» INSTRUCTIONS FOR THE TASK: Ignoring every picture, transcribe the data in full as it stands.

» DATA FOR THIS EXERCISE:

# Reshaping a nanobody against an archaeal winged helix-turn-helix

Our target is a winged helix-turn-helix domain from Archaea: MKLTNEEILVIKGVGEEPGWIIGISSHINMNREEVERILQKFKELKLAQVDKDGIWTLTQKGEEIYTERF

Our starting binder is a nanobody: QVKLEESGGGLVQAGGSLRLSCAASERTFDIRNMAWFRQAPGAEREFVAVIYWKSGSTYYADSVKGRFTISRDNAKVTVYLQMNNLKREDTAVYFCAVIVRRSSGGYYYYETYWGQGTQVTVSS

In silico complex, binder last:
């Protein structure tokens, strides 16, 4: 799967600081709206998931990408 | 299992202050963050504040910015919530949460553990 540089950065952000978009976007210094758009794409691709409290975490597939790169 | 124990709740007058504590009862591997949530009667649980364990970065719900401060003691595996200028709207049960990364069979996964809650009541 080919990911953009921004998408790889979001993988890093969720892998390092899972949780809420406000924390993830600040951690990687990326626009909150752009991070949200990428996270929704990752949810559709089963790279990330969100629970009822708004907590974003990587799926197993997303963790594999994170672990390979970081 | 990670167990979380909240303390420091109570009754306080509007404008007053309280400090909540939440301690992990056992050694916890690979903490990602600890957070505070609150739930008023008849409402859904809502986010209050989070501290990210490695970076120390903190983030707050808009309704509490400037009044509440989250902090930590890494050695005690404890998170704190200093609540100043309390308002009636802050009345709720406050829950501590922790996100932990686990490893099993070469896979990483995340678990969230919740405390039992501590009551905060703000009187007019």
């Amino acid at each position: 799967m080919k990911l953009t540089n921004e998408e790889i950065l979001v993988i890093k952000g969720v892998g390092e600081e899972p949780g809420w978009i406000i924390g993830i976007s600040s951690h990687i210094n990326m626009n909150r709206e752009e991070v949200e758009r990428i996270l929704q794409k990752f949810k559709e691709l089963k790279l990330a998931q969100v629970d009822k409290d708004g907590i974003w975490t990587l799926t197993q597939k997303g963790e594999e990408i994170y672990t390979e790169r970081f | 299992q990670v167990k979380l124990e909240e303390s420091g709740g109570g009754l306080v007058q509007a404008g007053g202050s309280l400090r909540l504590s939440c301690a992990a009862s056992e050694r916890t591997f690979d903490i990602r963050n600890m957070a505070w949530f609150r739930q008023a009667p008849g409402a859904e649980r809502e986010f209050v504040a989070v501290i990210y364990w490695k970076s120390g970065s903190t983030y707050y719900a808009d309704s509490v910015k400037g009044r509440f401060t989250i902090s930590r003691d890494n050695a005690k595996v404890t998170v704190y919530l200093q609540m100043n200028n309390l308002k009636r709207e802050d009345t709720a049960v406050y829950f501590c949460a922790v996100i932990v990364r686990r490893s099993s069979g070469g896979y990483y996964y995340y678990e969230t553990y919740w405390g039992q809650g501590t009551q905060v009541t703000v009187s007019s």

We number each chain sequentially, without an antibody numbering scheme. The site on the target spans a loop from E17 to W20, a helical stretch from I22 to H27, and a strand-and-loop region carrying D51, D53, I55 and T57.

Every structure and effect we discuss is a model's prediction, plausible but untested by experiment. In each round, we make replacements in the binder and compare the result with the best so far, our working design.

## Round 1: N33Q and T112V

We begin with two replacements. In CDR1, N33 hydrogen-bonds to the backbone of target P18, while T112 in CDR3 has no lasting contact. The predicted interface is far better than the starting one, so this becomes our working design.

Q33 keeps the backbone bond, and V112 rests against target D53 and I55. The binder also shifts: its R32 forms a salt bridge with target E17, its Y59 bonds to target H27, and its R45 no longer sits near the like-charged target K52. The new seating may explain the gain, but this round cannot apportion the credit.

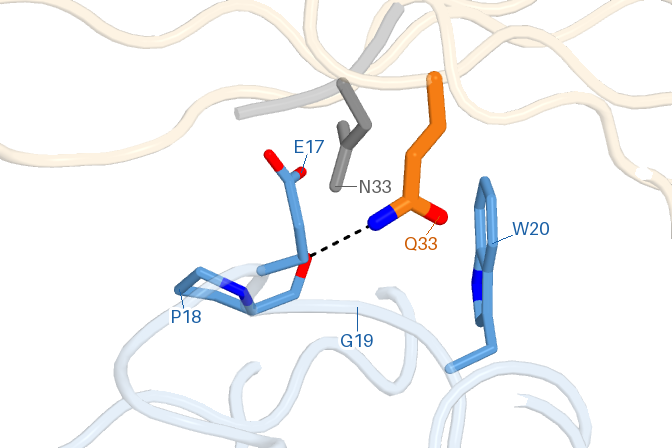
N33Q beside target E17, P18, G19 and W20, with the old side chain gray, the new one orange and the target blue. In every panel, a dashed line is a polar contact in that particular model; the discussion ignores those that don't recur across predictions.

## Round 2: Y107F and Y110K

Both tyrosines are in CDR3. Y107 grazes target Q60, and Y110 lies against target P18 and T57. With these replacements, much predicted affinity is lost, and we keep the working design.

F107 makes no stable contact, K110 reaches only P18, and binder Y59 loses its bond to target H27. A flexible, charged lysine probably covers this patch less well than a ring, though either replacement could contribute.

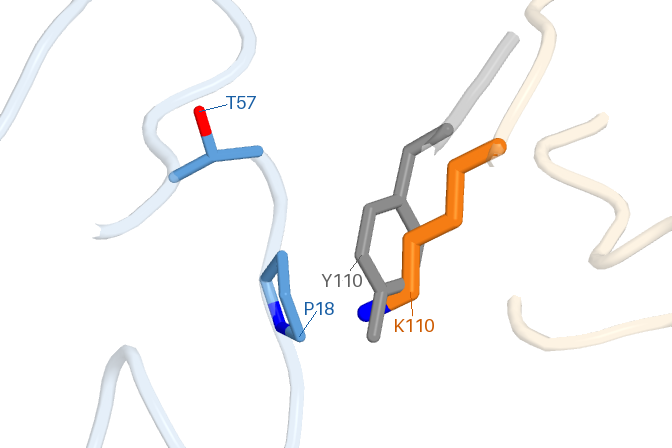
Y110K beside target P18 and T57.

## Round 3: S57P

» RESPONSE TO THIS TASK:
# Reshaping a nanobody against an archaeal winged helix-turn-helix

Our target is a winged helix-turn-helix domain from Archaea: MKLTNEEILVIKGVGEEPGWIIGISSHINMNREEVERILQKFKELKLAQVDKDGIWTLTQKGEEIYTERF

Our starting binder is a nanobody: QVKLEESGGGLVQAGGSLRLSCAASERTFDIRNMAWFRQAPGAEREFVAVIYWKSGSTYYADSVKGRFTISRDNAKVTVYLQMNNLKREDTAVYFCAVIVRRSSGGYYYYETYWGQGTQVTVSS

In silico complex, binder last:
């Protein structure tokens, strides 16, 4: 799967600081709206998931990408 | 299992202050963050504040910015919530949460553990 540089950065952000978009976007210094758009794409691709409290975490597939790169 | 124990709740007058504590009862591997949530009667649980364990970065719900401060003691595996200028709207049960990364069979996964809650009541 080919990911953009921004998408790889979001993988890093969720892998390092899972949780809420406000924390993830600040951690990687990326626009909150752009991070949200990428996270929704990752949810559709089963790279990330969100629970009822708004907590974003990587799926197993997303963790594999994170672990390979970081 | 990670167990979380909240303390420091109570009754306080509007404008007053309280400090909540939440301690992990056992050694916890690979903490990602600890957070505070609150739930008023008849409402859904809502986010209050989070501290990210490695970076120390903190983030707050808009309704509490400037009044509440989250902090930590890494050695005690404890998170704190200093609540100043309390308002009636802050009345709720406050829950501590922790996100932990686990490893099993070469896979990483995340678990969230919740405390039992501590009551905060703000009187007019």
């Amino acid at each position: 799967m080919k990911l953009t540089n921004e998408e790889i950065l979001v993988i890093k952000g969720v892998g390092e600081e899972p949780g809420w978009i406000i924390g993830i976007s600040s951690h990687i210094n990326m626009n909150r709206e752009e991070v949200e758009r990428i996270l929704q794409k990752f949810k559709e691709l089963k790279l990330a998931q969100v629970d009822k409290d708004g907590i974003w975490t990587l799926t197993q597939k997303g963790e594999e990408i994170y672990t390979e790169r970081f | 299992q990670v167990k979380l124990e909240e303390s420091g709740g109570g009754l306080v007058q509007a404008g007053g202050s309280l400090r909540l504590s939440c301690a992990a009862s056992e050694r916890t591997f690979d903490i990602r963050n600890m957070a505070w949530f609150r739930q008023a009667p008849g409402a859904e649980r809502e986010f209050v504040a989070v501290i990210y364990w490695k970076s120390g970065s903190t983030y707050y719900a808009d309704s509490v910015k400037g009044r509440f401060t989250i902090s930590r003691d890494n050695a005690k595996v404890t998170v704190y919530l200093q609540m100043n200028n309390l308002k009636r709207e802050d009345t709720a049960v406050y829950f501590c949460a922790v996100i932990v990364r686990r490893s099993s069979g070469g896979y990483y996964y995340y678990e969230t553990y919740w405390g039992q809650g501590t009551q905060v009541t703000v009187s007019s």

We number each chain sequentially, without an antibody numbering scheme. The site on the target spans a loop from E17 to W20, a helical stretch from I22 to H27, and a strand-and-loop region carrying D51, D53, I55 and T57.

Every structure and effect we discuss is a model's prediction, plausible but untested by experiment. In each round, we make replacements in the binder and compare the result with the best so far, our working design.

## Round 1: N33Q and T112V

We begin with two replacements. In CDR1, N33 hydrogen-bonds to the backbone of target P18, while T112 in CDR3 has no lasting contact. The predicted interface is far better than the starting one, so this becomes our working design.

Q33 keeps the backbone bond, and V112 rests against target D53 and I55. The binder also shifts: its R32 forms a salt bridge with target E17, its Y59 bonds to target H27, and its R45 no longer sits near the like-charged target K52. The new seating may explain the gain, but this round cannot apportion the credit.

N33Q beside target E17, P18, G19 and W20, with the old side chain gray, the new one orange and the target blue. In every panel, a dashed line is a polar contact in that particular model; the discussion ignores those that don't recur across predictions.

## Round 2: Y107F and Y110K

Both tyrosines are in CDR3. Y107 grazes target Q60, and Y110 lies against target P18 and T57. With these replacements, much predicted affinity is lost, and we keep the working design.

F107 makes no stable contact, K110 reaches only P18, and binder Y59 loses its bond to target H27. A flexible, charged lysine probably covers this patch less well than a ring, though either replacement could contribute.

Y110K beside target P18 and T57.

## Round 3: S57P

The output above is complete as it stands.